Pseudomonas aeruginosa is one of the most common gram-negative bacteria associated with severe infections in hospitals. In the U.S., there are 51,000 P. aeruginosa infections, and about 440 deaths occur each year. The common treatment method for the infection is antibiotics, but antibiotic treatment has been becoming more and more challenging today due to the development of antibiotic resistance.

As a potential solution for this problem, combination antibiotic therapy has been widely studied as a useful method to treat multidrug-resistant bacterial pathogens. The advantages of combination antibiotic therapy over monotherapy include not only prevention of development of resistance during therapy, but also potential synergetic effect over the original potency of each of the antibiotics. Therefore, combination antibiotics therapy may result in a more efficient treatment of P. aeruginosa in addition to preventing resistance development. However, although some efforts have been made to investigate the best drug combinations to treat P. aeruginosa infections, it is almost impossible to test combinations of every single type of existing antibiotic experimentally considering the time and cost.
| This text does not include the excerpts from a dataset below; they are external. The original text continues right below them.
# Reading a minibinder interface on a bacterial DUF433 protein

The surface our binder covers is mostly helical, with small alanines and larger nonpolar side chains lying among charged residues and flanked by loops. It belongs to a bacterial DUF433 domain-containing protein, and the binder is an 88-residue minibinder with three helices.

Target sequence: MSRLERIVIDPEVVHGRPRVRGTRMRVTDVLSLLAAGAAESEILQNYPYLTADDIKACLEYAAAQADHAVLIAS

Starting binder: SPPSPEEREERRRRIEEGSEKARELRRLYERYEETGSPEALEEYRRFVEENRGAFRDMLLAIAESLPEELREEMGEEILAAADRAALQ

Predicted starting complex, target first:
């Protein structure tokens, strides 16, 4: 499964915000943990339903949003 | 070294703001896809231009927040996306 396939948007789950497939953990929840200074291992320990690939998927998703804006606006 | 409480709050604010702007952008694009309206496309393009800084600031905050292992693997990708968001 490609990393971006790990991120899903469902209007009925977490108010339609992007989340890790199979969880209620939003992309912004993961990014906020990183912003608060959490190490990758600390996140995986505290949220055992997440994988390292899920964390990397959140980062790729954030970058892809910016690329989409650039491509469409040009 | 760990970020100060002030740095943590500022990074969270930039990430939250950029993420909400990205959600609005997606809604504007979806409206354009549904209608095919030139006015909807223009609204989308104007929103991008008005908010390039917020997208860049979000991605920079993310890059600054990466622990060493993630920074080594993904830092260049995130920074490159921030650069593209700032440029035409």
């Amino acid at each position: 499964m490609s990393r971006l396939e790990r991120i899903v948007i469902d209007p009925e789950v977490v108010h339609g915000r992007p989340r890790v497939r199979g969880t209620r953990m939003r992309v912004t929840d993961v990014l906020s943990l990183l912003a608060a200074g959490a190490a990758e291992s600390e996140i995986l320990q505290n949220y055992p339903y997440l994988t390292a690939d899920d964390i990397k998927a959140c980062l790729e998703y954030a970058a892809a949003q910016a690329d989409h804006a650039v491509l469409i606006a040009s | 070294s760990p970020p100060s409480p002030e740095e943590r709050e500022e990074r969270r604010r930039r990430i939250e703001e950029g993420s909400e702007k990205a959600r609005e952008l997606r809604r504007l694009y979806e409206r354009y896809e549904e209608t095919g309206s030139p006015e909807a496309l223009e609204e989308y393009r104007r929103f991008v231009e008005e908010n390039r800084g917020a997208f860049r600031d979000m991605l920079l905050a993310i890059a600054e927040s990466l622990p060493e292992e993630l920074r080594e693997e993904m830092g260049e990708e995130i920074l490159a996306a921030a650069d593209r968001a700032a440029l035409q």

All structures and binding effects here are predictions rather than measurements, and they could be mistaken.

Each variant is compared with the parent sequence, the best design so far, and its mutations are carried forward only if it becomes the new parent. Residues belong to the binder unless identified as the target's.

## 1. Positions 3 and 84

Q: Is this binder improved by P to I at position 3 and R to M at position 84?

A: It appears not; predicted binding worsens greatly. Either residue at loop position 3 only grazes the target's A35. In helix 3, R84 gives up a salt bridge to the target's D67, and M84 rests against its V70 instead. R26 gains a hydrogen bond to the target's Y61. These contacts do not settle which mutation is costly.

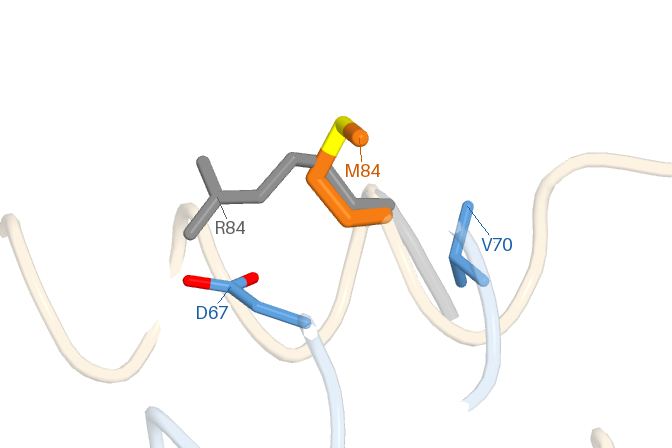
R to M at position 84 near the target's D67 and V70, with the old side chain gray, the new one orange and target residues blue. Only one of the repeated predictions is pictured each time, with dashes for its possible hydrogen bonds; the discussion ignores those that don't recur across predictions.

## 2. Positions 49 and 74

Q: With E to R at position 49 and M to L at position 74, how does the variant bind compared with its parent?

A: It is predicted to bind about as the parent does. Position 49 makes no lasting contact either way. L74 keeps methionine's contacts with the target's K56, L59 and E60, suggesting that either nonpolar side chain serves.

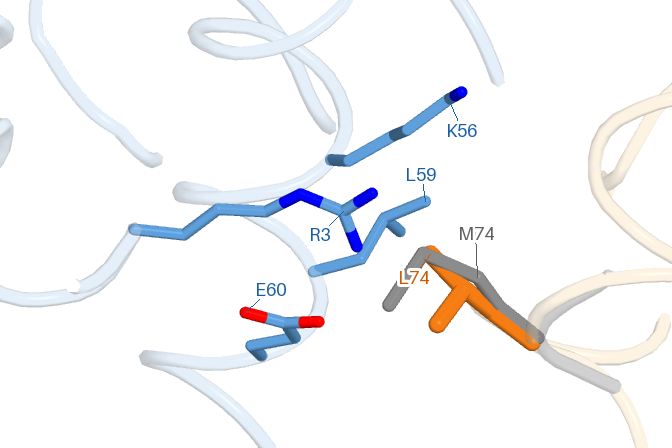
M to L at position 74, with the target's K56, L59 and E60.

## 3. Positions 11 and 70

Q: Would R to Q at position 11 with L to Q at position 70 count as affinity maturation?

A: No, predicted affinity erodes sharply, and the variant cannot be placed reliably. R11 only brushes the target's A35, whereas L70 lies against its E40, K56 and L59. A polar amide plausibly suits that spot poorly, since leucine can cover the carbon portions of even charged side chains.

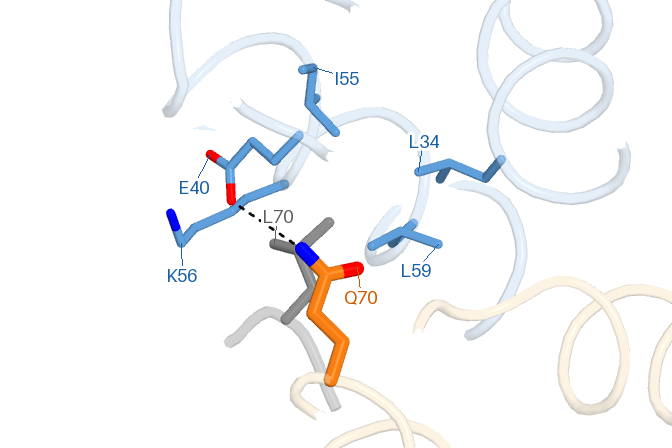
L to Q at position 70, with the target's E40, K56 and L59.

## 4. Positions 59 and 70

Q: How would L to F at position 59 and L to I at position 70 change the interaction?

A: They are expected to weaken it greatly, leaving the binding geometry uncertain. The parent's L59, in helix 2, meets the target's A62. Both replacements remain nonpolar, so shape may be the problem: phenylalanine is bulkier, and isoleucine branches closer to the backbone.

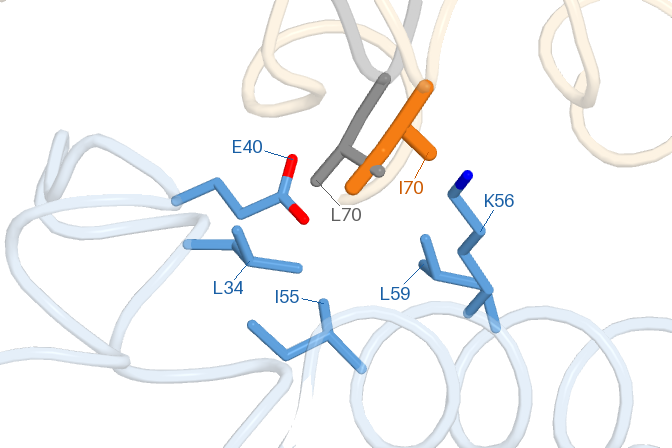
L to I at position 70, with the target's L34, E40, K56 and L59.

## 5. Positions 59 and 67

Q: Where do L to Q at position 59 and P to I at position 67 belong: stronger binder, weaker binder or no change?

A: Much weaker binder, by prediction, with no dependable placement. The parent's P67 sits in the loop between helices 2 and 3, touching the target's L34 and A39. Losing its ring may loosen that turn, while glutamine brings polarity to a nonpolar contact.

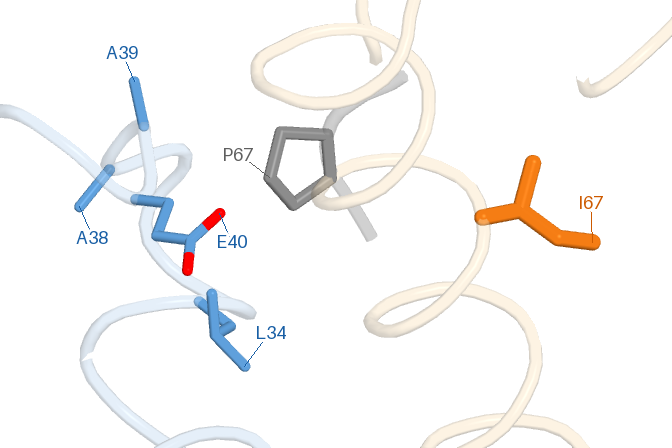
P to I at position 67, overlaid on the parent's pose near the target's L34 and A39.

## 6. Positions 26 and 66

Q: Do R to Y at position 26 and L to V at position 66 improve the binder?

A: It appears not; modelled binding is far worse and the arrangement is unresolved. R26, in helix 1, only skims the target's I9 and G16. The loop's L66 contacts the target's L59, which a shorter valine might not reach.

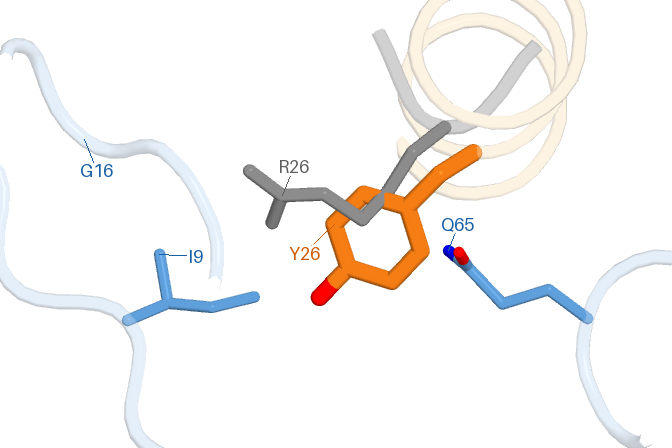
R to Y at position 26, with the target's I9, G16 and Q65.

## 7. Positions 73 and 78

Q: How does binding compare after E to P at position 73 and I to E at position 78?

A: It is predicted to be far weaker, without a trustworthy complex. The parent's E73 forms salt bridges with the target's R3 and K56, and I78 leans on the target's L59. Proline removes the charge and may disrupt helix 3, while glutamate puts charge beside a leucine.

In this project, we used a machine learning software, called INDIGO, to predict drug interactions of antibiotic combinations against P. aeruginosa with a motivation to develop more effective treatments. INDIGO uses chemogenomics data and known experimental drug interaction scores to predict synergetic and antagonistic effects of new antibiotics combinations. We then assessed the accuracy of INDIGO performance by comparing the prediction results with the experimental data. INDIGO demonstrated high prediction accuracy for almost 200 new drug pairs with more than 40 different drugs. In the future, the INDIGO algorithm will be applied to predict the effect of drug combinations on various drug-resistant strains of P. aeruginosa.